-- What the exercise asks --
Read through the data and report every line in which the word "grazed" occurs.

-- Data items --
_ _ _ _
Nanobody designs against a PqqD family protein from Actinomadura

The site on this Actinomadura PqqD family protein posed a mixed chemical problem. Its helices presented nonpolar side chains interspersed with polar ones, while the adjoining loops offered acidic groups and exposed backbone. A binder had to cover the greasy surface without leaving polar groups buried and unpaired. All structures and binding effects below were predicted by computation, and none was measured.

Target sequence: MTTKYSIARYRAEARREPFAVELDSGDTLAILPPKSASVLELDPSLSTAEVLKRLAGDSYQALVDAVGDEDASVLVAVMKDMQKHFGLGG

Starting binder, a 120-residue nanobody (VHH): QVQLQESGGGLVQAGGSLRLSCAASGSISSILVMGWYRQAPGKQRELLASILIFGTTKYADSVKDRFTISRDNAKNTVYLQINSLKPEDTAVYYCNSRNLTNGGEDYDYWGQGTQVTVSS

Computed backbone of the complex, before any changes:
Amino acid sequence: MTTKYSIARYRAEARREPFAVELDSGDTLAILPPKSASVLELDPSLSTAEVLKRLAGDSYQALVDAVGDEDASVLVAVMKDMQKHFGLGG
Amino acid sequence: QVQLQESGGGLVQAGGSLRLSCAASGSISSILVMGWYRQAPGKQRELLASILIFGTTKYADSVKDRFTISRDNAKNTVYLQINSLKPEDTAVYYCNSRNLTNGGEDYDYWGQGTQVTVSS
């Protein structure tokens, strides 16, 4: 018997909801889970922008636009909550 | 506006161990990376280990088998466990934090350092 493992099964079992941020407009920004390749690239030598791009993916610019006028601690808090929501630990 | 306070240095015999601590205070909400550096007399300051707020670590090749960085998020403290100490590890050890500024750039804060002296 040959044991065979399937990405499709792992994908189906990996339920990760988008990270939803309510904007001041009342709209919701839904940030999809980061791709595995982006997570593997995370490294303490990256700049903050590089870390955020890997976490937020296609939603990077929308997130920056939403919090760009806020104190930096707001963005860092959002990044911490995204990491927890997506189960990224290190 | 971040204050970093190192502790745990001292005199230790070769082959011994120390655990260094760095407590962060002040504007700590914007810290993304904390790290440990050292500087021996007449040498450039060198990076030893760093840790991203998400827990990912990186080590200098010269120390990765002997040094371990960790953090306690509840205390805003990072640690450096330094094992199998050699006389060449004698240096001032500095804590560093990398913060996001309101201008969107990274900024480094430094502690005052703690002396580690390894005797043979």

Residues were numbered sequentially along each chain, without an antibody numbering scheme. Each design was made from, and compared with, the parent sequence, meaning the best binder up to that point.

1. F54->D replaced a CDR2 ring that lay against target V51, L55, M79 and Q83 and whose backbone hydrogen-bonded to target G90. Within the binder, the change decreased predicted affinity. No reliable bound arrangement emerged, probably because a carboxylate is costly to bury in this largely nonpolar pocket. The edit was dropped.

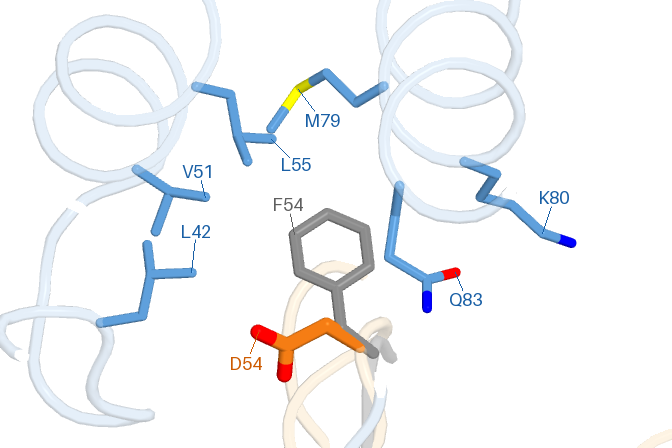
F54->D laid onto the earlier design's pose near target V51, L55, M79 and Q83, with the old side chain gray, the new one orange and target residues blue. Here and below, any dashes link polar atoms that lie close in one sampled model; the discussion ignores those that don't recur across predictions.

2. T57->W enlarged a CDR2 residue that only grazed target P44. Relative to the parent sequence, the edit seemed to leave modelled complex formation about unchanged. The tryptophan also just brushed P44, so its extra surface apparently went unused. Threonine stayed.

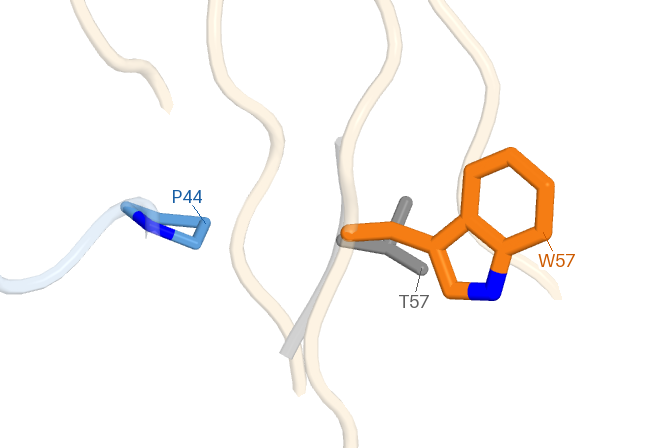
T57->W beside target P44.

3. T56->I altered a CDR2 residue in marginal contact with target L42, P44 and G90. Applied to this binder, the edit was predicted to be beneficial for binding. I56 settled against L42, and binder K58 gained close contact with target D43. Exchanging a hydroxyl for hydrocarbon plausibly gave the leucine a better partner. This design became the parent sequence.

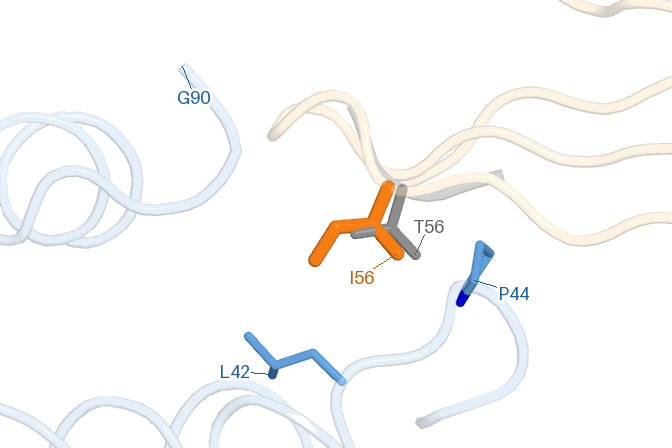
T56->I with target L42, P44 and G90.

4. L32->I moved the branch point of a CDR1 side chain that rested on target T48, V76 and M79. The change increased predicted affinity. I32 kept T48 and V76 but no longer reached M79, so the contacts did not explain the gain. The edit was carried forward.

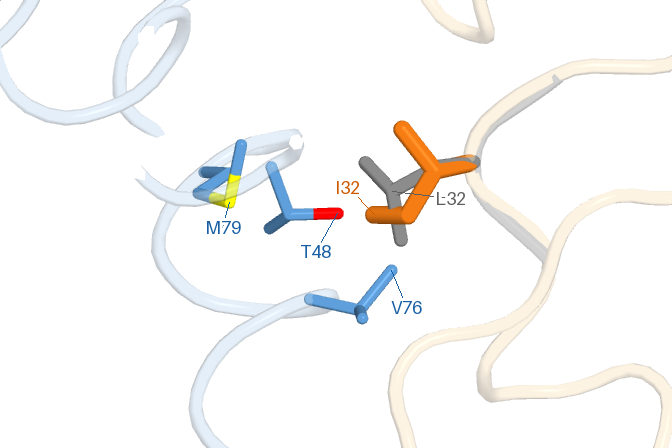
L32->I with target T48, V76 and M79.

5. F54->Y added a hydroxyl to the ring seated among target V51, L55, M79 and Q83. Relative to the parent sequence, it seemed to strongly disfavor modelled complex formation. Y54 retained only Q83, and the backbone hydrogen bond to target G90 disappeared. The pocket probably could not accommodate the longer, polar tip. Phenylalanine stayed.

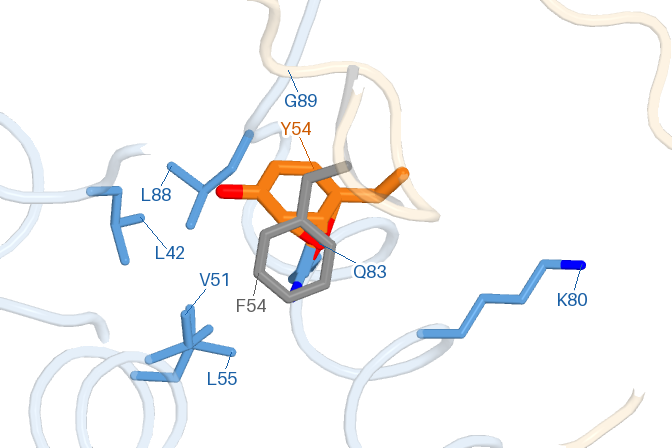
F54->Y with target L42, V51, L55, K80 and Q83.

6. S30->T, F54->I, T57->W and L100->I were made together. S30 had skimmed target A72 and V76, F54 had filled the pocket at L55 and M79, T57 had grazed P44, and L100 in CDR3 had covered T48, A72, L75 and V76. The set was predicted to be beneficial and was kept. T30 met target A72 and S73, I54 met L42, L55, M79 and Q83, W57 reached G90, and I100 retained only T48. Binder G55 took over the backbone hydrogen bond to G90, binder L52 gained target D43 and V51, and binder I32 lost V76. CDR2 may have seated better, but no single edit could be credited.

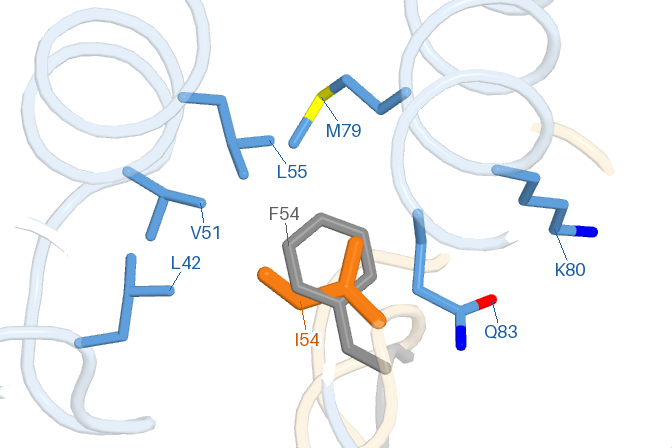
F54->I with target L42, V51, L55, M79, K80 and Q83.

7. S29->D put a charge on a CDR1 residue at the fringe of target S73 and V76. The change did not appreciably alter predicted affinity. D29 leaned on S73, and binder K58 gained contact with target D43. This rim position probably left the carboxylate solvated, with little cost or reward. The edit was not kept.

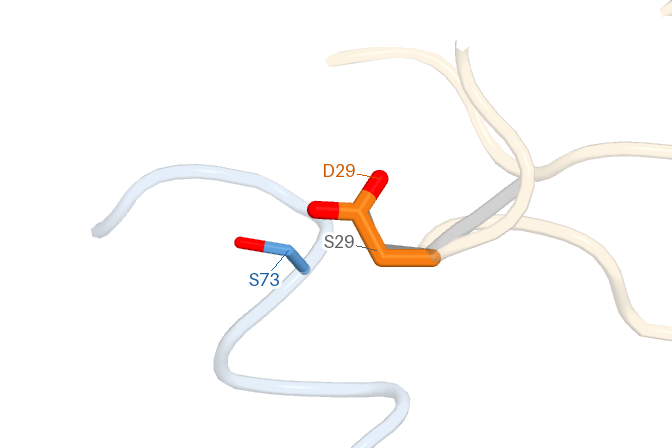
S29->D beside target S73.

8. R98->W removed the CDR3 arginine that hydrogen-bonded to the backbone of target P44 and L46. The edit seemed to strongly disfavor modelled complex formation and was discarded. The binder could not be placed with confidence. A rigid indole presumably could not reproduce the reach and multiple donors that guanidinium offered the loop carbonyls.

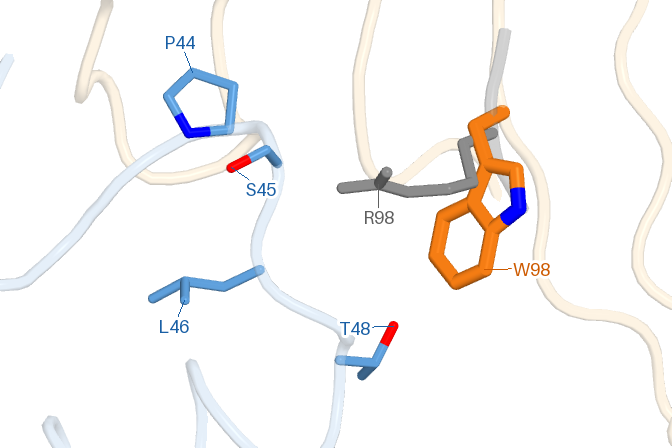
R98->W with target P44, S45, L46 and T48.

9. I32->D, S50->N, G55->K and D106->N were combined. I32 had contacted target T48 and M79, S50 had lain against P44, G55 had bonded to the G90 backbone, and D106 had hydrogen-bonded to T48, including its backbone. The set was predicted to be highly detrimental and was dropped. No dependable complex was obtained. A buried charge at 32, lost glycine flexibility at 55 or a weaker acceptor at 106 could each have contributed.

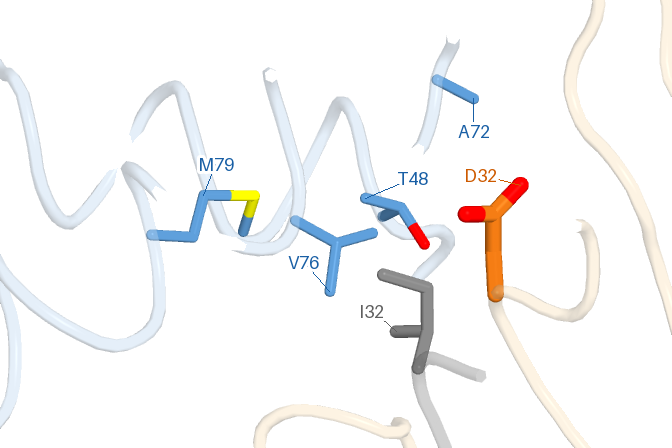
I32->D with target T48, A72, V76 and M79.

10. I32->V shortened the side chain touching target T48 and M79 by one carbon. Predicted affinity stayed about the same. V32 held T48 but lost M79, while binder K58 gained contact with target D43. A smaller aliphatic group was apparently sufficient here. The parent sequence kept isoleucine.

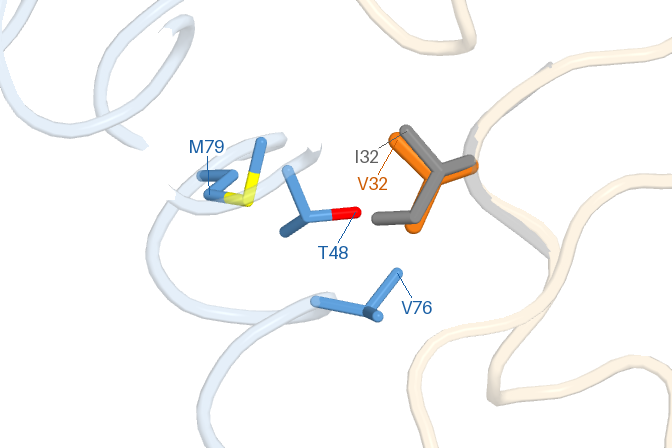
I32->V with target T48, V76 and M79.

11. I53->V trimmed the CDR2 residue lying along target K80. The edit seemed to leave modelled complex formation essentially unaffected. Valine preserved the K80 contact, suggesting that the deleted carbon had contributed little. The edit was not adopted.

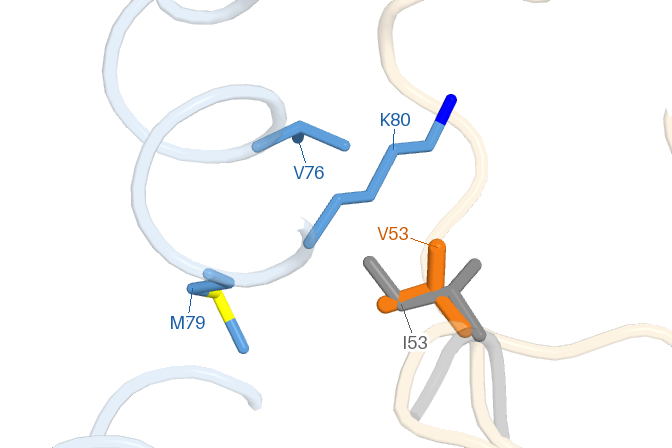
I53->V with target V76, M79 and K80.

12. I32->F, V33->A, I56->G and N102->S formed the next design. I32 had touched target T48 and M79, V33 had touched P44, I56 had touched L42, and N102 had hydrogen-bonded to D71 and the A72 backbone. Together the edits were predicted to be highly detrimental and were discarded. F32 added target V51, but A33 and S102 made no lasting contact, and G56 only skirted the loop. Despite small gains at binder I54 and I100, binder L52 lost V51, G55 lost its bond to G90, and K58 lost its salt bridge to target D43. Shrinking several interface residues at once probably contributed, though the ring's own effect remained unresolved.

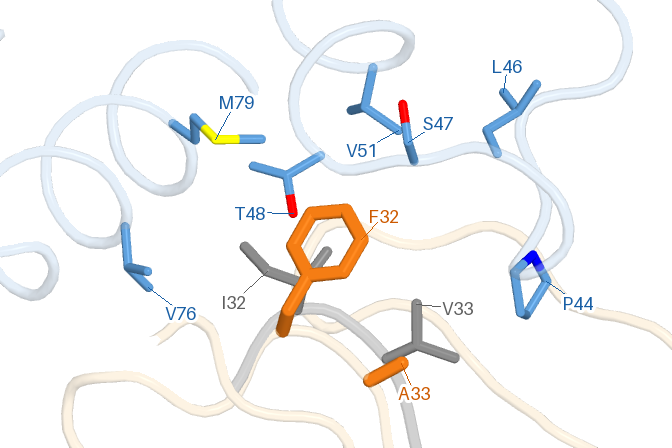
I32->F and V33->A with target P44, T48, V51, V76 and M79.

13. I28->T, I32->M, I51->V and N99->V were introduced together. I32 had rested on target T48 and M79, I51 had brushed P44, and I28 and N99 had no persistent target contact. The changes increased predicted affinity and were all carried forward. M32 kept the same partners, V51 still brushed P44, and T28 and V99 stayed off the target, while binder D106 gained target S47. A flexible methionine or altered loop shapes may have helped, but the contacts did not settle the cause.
_ _ _ _
-- Worked solution --
2. T57->W enlarged a CDR2 residue that only grazed target P44. Relative to the parent sequence, the edit seemed to leave modelled complex formation about unchanged. The tryptophan also just brushed P44, so its extra surface apparently went unused. Threonine stayed.
6. S30->T, F54->I, T57->W and L100->I were made together. S30 had skimmed target A72 and V76, F54 had filled the pocket at L55 and M79, T57 had grazed P44, and L100 in CDR3 had covered T48, A72, L75 and V76. The set was predicted to be beneficial and was kept. T30 met target A72 and S73, I54 met L42, L55, M79 and Q83, W57 reached G90, and I100 retained only T48. Binder G55 took over the backbone hydrogen bond to G90, binder L52 gained target D43 and V51, and binder I32 lost V76. CDR2 may have seated better, but no single edit could be credited.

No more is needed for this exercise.